The rational design of cell-culture medium originated with Harry Eagle in 1955 when he began culturing cells in what would eventually become the progenitor of Eagles Medium (1). In subsequent decades, suppliers established a commercial market for the development and supply of cell-culture media. Over the next 45 years, these suppliers brought significant innovation to this field, including introducing the first serum-free medium, pioneering the creation of new media formats, and enabling many of the current high titer cell-culture processes. As the value of products derived from mammalian cells exponentially increased, so too has the demand for medium to culture cells. Today, cell-culture media for biological manufacturing represents a sizable market of more than $500 million, but more impressive is the cumulative value of therapeutic products enabled by these reagents, which totals more than $35 billion (2). Given the importance of these reagents, major suppliers, drug manufacturers, and other biotech companies continue to make significant investments to improve their cell-culture media platforms.
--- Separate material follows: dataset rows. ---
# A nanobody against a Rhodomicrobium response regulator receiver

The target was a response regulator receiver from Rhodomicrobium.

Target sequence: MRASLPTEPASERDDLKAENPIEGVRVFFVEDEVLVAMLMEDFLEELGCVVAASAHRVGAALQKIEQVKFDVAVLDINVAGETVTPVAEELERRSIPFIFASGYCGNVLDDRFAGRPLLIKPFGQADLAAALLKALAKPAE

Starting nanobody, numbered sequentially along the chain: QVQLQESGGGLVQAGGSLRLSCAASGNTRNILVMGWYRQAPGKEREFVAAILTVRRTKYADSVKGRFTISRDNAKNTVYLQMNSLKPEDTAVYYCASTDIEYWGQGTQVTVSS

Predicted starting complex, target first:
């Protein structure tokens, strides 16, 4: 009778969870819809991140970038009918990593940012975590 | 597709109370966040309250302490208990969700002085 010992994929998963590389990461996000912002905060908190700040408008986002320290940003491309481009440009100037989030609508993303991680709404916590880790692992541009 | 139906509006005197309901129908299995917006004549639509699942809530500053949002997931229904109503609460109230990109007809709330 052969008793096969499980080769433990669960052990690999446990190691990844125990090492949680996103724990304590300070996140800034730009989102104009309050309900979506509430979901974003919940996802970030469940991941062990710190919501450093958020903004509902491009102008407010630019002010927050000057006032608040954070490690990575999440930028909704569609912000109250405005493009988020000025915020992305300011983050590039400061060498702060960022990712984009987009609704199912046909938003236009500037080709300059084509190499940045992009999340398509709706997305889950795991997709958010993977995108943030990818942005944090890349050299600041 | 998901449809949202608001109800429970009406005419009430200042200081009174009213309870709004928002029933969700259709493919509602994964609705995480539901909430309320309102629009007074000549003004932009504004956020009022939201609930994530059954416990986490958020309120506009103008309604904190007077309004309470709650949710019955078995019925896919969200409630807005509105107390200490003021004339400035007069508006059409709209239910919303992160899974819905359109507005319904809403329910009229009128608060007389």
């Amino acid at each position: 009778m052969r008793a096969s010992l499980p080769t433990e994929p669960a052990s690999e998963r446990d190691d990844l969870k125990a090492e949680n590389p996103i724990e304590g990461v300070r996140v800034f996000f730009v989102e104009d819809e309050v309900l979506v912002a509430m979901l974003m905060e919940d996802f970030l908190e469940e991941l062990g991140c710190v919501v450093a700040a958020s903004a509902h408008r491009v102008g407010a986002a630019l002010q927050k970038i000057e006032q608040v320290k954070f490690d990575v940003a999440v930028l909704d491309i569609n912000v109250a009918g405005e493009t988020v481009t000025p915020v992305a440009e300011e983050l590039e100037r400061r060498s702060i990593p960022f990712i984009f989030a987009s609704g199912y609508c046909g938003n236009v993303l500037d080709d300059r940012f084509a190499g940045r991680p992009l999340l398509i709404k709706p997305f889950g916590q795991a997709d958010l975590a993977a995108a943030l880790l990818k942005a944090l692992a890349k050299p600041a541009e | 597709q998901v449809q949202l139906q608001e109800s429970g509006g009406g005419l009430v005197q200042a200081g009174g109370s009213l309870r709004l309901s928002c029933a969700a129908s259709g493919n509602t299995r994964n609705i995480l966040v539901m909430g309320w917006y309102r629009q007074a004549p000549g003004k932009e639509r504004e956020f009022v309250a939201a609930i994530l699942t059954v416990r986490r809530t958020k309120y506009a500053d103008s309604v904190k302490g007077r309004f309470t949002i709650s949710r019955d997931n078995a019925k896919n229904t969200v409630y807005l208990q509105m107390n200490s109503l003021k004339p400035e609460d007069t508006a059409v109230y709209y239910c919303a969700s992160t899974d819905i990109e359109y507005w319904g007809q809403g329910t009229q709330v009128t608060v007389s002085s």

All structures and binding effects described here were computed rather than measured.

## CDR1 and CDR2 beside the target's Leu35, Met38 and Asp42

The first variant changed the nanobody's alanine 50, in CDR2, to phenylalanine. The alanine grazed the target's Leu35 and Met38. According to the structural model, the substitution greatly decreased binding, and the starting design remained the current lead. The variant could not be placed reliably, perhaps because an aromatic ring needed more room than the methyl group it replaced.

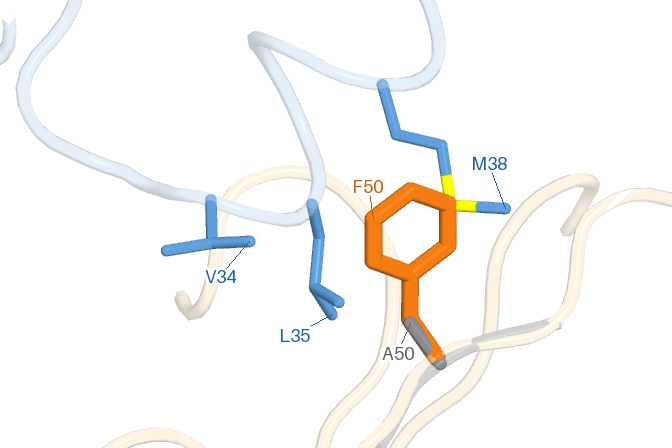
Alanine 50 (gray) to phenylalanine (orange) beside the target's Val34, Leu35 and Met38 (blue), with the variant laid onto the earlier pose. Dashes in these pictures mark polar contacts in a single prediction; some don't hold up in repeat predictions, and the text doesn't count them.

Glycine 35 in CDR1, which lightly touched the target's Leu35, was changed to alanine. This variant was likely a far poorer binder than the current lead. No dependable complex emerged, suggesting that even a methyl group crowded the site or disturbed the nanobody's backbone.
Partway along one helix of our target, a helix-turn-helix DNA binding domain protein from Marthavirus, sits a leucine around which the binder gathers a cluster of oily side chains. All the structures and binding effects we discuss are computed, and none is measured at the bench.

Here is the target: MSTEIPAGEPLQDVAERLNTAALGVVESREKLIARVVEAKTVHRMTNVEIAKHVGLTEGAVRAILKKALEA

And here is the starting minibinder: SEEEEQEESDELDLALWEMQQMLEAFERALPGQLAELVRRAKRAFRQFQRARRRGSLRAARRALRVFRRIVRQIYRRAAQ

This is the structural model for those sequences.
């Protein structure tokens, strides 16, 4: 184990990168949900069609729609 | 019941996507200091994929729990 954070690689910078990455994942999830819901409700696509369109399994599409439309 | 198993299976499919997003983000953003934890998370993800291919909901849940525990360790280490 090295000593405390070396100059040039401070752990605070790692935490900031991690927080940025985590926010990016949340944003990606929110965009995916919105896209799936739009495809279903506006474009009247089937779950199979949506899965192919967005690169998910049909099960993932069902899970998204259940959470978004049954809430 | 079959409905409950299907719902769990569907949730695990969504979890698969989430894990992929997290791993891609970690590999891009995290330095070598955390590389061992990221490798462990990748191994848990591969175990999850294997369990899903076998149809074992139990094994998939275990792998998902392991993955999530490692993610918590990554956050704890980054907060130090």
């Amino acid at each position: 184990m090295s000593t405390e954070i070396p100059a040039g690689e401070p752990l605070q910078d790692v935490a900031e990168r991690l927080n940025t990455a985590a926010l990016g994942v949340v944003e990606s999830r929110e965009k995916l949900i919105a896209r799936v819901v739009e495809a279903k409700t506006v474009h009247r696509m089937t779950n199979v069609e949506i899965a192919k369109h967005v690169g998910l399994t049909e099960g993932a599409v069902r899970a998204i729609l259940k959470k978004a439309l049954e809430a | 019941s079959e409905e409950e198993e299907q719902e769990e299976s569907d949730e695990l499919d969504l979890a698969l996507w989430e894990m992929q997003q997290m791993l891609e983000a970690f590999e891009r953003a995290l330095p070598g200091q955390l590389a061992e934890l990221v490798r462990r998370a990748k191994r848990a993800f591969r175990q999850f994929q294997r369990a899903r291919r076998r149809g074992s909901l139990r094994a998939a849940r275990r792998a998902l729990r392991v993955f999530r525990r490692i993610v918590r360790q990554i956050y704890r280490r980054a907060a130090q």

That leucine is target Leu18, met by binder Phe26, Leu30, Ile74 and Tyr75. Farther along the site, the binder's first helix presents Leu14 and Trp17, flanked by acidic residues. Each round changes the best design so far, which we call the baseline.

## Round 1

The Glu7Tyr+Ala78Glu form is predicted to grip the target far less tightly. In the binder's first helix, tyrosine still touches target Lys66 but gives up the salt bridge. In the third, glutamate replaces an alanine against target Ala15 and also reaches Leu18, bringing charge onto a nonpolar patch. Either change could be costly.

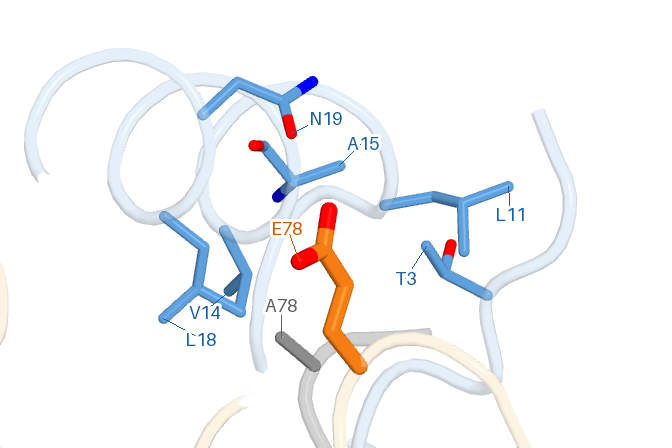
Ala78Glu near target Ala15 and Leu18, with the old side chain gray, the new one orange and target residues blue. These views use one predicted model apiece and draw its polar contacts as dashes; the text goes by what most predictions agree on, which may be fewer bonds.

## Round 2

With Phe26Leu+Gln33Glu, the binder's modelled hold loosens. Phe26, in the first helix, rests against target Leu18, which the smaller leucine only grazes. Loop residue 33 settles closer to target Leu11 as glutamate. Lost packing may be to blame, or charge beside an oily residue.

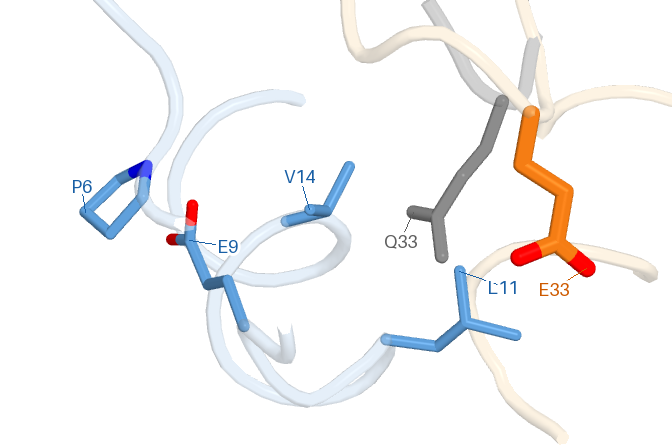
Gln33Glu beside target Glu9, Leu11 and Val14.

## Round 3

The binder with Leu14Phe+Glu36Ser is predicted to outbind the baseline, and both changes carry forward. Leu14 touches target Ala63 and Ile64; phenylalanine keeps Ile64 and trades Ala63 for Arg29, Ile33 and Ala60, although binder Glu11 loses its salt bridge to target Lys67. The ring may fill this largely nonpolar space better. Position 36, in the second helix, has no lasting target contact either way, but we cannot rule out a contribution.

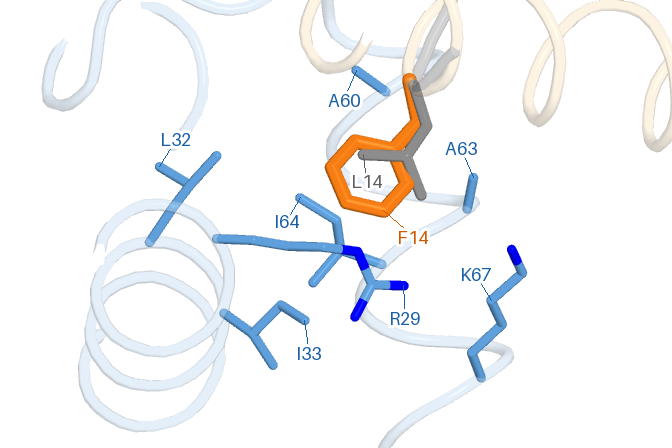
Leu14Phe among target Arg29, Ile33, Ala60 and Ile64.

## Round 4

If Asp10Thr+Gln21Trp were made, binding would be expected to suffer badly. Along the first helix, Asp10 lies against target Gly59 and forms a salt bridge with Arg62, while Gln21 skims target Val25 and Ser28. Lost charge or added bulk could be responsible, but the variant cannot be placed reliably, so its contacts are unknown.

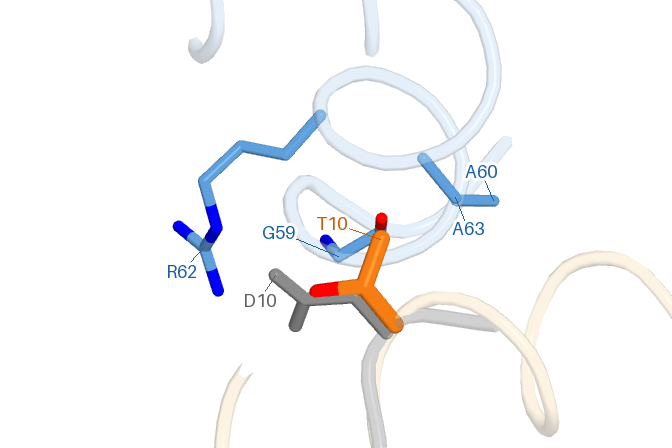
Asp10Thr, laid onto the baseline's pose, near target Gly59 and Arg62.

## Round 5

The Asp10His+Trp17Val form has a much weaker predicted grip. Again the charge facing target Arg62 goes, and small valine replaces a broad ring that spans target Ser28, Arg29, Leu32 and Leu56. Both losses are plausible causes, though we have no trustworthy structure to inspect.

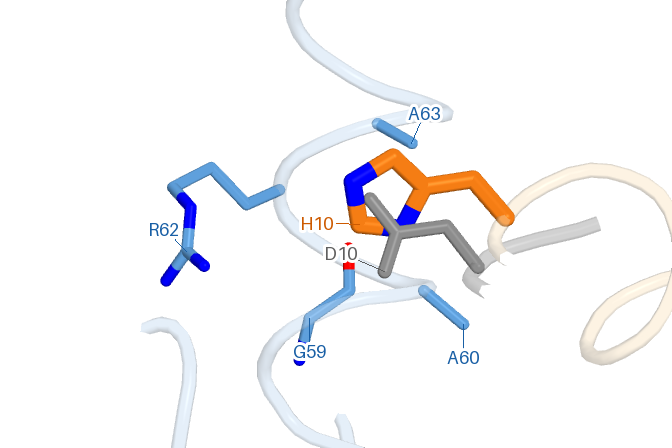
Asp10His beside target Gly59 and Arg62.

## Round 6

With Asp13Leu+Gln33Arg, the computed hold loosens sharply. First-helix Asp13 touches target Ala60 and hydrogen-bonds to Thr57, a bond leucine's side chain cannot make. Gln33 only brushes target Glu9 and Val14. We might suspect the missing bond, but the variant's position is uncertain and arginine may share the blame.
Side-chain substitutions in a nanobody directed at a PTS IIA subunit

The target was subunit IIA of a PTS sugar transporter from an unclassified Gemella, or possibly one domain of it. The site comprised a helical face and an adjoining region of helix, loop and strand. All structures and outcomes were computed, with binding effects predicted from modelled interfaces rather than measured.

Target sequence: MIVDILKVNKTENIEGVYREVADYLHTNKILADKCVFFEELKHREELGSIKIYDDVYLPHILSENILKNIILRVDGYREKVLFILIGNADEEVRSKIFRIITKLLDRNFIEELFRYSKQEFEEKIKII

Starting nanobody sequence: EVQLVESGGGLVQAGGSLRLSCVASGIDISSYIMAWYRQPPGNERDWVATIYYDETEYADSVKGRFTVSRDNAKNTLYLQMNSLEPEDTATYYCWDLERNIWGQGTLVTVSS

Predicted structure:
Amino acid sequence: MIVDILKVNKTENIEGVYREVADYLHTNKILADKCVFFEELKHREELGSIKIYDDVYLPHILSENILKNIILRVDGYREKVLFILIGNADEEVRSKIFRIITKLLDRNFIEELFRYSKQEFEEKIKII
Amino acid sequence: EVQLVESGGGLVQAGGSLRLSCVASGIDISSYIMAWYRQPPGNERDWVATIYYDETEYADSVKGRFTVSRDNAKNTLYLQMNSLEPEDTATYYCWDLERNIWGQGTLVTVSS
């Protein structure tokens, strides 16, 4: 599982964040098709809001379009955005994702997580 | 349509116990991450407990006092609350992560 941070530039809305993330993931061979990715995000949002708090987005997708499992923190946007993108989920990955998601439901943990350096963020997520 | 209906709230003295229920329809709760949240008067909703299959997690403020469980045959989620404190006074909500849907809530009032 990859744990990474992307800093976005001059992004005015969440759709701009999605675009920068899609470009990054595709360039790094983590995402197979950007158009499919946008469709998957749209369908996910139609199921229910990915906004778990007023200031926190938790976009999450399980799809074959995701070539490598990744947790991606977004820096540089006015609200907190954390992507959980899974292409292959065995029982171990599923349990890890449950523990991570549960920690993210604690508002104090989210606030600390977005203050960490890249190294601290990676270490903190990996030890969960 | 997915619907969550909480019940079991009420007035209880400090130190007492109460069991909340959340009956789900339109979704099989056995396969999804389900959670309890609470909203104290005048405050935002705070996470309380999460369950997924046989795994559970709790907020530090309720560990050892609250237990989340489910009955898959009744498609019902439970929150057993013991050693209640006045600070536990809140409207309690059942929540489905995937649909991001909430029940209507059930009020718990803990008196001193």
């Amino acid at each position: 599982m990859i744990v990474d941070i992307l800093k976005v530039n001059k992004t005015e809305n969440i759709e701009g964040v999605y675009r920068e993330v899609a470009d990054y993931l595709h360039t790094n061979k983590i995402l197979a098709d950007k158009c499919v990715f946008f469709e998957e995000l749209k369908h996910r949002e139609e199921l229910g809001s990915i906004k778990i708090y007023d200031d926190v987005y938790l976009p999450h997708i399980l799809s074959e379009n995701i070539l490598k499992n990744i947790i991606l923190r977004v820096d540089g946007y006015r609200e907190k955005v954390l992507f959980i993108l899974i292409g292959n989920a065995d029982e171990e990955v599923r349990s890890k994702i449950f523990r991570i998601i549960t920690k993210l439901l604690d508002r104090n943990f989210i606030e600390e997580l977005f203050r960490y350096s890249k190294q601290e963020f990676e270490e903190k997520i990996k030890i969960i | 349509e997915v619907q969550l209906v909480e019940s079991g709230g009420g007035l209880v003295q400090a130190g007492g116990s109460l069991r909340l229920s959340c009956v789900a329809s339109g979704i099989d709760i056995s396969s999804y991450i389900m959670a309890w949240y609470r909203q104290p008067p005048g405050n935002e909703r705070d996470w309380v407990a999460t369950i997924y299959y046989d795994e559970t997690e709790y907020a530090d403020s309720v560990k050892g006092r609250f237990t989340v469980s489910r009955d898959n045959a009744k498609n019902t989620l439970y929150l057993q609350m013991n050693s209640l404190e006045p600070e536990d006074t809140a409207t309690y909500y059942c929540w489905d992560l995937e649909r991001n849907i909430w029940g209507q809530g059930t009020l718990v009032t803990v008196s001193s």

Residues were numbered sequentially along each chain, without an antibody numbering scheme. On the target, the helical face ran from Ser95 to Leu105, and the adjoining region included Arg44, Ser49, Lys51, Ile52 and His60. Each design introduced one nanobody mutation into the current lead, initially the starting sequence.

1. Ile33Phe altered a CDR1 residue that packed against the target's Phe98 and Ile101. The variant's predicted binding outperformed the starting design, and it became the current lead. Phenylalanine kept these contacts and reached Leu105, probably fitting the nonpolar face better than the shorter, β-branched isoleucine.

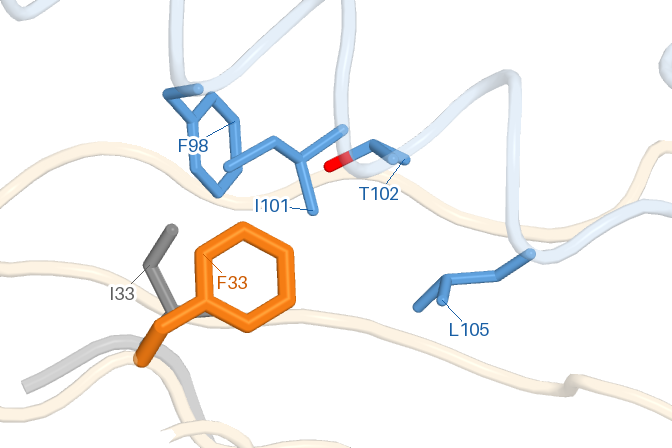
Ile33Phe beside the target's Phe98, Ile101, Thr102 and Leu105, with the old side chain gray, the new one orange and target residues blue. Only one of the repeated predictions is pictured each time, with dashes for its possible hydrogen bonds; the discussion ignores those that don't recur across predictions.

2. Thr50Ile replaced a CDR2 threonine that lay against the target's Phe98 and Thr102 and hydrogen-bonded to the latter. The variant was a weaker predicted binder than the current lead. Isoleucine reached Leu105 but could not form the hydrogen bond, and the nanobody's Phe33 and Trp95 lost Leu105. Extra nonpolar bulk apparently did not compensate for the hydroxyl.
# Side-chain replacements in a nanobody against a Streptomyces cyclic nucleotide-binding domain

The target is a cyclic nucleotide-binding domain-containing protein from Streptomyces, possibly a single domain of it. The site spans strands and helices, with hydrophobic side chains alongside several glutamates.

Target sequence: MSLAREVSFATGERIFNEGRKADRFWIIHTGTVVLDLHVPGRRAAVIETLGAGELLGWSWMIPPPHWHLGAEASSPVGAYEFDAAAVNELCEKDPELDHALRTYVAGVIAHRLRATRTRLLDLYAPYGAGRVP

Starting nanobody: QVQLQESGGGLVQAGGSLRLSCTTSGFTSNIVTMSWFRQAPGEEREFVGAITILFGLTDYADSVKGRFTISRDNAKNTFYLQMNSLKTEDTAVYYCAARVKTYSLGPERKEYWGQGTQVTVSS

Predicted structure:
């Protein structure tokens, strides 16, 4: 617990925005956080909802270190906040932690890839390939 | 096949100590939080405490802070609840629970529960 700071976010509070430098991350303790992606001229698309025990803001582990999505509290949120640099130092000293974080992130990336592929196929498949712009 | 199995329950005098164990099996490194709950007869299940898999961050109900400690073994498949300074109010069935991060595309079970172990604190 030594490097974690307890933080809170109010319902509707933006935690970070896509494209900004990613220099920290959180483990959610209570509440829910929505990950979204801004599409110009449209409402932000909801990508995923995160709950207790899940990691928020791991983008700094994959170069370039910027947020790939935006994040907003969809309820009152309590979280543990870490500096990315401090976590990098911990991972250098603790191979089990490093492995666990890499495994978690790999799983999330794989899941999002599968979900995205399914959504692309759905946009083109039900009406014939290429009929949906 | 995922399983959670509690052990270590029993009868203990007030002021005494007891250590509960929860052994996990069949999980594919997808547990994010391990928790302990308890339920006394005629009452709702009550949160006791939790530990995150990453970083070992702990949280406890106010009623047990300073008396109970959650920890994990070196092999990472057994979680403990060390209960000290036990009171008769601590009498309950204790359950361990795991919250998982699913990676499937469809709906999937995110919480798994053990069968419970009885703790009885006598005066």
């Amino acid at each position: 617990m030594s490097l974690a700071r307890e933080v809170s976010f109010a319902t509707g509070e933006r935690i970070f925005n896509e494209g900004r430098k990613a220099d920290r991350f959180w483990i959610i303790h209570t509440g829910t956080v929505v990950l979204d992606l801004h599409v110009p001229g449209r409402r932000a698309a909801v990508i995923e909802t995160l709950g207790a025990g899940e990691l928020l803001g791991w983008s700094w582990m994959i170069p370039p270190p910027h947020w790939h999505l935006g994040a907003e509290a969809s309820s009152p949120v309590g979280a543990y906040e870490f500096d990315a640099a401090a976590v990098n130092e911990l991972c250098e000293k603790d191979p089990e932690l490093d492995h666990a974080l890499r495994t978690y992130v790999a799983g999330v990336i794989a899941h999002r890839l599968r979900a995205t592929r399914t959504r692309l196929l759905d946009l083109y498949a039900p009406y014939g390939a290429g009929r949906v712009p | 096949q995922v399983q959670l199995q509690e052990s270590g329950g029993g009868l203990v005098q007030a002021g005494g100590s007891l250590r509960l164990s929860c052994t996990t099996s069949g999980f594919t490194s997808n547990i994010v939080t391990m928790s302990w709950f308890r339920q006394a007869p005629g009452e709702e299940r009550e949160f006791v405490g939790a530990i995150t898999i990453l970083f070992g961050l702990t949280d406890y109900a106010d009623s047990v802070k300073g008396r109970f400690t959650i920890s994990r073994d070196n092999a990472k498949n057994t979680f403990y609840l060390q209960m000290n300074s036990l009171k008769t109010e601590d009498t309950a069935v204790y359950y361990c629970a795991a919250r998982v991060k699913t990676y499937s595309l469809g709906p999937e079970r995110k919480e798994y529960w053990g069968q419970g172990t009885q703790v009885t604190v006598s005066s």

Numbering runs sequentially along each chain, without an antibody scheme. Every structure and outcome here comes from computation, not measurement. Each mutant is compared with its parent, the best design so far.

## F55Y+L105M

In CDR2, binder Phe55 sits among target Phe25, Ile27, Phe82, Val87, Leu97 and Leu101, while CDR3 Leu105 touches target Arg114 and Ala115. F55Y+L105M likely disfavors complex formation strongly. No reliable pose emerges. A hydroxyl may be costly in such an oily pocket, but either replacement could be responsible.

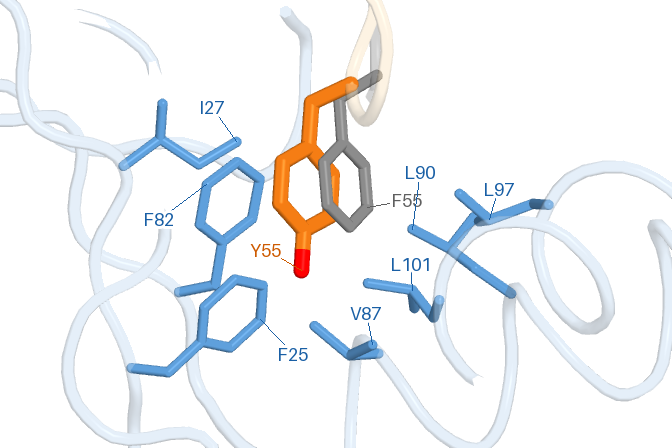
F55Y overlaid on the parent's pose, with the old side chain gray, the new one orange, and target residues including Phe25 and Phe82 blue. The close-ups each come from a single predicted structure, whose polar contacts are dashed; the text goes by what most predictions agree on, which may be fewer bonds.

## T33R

Despite the tremendous value created by cell-culture media and the investment poured into research and development, this field remains a rather immature territory for efficient outsourcing models.
This article addresses some of the key issues that a company needs to think about when deciding to outsource development of a cell-culture medium. An outsourcing partner who understands these issues can provide guidance that will allow for informed choices about the sponsor's project goals.
Clearly defined technical goalsThe first place to start when considering outsourcing is the technical goals of the project. Project expectations can vary widely, even among members of the same team; therefore such expectations need to be fully vetted, and priorities need to be set during the preliminary outsourcing discussions. The specified goals will ultimately define the technical approach for the project. While multiple goals can be designed into a project, budget and time constraints likely will force both parties to set priorities.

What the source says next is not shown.